• _Work to complete_: Beneath this line are the data; copy exactly the part of them that opens with the line containing "Close-up of VH I101->Y/R114->M" and closes with the line containing "## Mutant 4: VH S31->H/D32->K", and only that part.

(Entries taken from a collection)
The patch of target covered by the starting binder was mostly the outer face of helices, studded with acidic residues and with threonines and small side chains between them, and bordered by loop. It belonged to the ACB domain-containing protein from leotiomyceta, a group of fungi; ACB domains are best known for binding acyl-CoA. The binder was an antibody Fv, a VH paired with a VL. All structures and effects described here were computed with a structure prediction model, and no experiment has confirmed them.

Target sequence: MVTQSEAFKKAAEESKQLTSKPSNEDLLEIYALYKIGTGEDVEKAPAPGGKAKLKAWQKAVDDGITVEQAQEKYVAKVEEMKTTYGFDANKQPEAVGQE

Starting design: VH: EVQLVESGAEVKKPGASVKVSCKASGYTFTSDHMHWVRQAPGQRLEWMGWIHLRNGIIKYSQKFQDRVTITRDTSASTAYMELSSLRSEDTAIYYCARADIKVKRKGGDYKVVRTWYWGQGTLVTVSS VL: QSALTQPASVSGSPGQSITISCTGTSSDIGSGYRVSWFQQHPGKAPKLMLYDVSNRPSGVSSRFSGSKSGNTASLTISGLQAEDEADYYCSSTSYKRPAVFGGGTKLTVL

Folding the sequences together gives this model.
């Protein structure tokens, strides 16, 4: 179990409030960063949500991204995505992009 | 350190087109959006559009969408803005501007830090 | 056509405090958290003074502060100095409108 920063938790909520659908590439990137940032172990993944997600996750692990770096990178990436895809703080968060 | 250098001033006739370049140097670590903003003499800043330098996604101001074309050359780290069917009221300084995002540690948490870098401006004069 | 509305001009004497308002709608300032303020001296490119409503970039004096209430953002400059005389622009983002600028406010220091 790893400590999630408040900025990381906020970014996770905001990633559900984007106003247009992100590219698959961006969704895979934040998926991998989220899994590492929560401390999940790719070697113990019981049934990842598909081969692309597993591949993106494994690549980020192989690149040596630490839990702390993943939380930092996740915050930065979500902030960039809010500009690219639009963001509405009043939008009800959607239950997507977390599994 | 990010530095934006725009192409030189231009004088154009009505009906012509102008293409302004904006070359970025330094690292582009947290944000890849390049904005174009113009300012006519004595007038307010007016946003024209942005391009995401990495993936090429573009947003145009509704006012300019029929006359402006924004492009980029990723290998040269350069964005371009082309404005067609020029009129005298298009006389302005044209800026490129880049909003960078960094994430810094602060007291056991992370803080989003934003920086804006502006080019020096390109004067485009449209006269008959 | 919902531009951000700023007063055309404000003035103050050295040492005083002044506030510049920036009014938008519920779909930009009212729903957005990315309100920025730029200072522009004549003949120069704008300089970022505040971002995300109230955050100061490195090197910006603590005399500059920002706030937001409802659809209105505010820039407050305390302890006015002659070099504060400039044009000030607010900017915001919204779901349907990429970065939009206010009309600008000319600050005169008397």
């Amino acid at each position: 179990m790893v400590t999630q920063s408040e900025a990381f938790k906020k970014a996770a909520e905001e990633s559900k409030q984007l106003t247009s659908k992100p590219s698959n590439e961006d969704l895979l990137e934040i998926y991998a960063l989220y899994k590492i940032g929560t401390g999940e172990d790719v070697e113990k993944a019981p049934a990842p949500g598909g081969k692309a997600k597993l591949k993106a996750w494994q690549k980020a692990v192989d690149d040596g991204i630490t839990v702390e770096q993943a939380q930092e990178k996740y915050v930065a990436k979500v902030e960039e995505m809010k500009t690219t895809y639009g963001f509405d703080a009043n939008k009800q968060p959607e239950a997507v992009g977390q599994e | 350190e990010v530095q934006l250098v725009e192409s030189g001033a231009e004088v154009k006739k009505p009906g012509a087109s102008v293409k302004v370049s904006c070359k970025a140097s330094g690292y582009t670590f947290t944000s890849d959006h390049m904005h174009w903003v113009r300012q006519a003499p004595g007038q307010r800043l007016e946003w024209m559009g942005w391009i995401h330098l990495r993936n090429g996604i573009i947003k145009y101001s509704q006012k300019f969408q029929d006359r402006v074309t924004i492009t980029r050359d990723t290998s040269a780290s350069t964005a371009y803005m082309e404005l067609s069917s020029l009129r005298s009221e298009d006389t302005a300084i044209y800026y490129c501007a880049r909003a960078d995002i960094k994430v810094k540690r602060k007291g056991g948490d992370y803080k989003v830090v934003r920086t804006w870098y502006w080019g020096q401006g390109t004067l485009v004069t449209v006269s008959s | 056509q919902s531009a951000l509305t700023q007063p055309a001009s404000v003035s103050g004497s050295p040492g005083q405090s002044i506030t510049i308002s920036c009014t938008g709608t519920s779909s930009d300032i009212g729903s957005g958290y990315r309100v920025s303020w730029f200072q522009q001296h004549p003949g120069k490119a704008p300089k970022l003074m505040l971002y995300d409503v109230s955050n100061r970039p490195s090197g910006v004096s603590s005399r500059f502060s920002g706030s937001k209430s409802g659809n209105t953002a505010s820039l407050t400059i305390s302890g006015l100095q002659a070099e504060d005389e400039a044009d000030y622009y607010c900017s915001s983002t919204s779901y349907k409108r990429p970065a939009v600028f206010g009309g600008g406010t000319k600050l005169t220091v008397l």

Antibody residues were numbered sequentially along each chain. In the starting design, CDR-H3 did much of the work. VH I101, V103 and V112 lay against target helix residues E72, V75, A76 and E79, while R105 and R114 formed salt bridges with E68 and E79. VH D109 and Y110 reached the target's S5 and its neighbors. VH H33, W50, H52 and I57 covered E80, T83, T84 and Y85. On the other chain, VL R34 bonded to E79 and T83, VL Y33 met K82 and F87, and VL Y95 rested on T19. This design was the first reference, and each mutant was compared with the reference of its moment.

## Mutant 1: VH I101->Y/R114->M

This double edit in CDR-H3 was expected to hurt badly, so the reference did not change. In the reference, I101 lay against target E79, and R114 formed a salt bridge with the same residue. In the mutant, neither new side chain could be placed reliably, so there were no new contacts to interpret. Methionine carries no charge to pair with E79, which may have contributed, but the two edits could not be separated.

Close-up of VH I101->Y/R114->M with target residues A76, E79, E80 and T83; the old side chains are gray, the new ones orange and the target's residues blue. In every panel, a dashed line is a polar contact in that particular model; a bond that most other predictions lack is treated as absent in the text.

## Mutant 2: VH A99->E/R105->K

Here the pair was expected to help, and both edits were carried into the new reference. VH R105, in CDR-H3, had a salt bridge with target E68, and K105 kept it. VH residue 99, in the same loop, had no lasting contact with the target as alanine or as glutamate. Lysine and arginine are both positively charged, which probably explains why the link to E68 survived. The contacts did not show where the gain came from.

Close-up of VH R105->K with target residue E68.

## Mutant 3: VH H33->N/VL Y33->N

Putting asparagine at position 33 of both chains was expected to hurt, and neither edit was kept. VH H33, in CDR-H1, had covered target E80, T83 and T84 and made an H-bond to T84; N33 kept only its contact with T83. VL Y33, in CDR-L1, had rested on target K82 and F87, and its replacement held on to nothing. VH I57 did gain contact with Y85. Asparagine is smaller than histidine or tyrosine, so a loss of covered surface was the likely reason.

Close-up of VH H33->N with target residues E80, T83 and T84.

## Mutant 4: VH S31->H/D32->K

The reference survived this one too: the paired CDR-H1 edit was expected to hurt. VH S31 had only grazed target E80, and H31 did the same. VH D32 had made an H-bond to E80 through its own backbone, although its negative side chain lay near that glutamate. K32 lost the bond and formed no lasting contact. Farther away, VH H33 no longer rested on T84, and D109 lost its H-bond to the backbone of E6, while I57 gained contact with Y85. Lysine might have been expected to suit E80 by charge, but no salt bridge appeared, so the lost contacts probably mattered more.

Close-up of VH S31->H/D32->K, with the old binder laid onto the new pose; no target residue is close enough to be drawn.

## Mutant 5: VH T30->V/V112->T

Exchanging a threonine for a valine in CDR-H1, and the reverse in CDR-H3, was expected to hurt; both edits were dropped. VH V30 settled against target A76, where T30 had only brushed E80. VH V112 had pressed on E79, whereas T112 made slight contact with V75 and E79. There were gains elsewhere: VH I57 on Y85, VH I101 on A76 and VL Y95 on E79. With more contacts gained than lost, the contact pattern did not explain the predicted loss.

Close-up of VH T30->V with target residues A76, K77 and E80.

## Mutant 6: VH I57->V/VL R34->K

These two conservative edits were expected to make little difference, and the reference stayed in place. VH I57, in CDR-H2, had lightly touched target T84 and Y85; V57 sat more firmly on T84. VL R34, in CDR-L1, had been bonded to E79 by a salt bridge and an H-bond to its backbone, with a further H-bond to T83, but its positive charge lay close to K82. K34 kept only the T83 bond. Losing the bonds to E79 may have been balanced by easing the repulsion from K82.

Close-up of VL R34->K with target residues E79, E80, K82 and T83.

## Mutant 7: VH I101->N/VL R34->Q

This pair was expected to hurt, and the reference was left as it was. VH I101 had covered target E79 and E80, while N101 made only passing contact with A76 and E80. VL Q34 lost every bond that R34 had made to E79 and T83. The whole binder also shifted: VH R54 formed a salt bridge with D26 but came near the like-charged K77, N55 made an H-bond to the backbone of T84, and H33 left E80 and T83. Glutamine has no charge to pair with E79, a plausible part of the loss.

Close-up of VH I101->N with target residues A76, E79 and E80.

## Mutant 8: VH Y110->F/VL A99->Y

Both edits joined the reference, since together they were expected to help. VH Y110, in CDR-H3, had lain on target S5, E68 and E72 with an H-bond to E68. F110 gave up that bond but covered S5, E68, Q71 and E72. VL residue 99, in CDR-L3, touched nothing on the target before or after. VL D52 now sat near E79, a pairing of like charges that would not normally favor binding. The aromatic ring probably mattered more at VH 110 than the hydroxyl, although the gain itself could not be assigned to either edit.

• _Exercise answer_:
Close-up of VH I101->Y/R114->M with target residues A76, E79, E80 and T83; the old side chains are gray, the new ones orange and the target's residues blue. In every panel, a dashed line is a polar contact in that particular model; a bond that most other predictions lack is treated as absent in the text.

## Mutant 2: VH A99->E/R105->K

Here the pair was expected to help, and both edits were carried into the new reference. VH R105, in CDR-H3, had a salt bridge with target E68, and K105 kept it. VH residue 99, in the same loop, had no lasting contact with the target as alanine or as glutamate. Lysine and arginine are both positively charged, which probably explains why the link to E68 survived. The contacts did not show where the gain came from.

Close-up of VH R105->K with target residue E68.

## Mutant 3: VH H33->N/VL Y33->N

Putting asparagine at position 33 of both chains was expected to hurt, and neither edit was kept. VH H33, in CDR-H1, had covered target E80, T83 and T84 and made an H-bond to T84; N33 kept only its contact with T83. VL Y33, in CDR-L1, had rested on target K82 and F87, and its replacement held on to nothing. VH I57 did gain contact with Y85. Asparagine is smaller than histidine or tyrosine, so a loss of covered surface was the likely reason.

Close-up of VH H33->N with target residues E80, T83 and T84.

## Mutant 4: VH S31->H/D32->K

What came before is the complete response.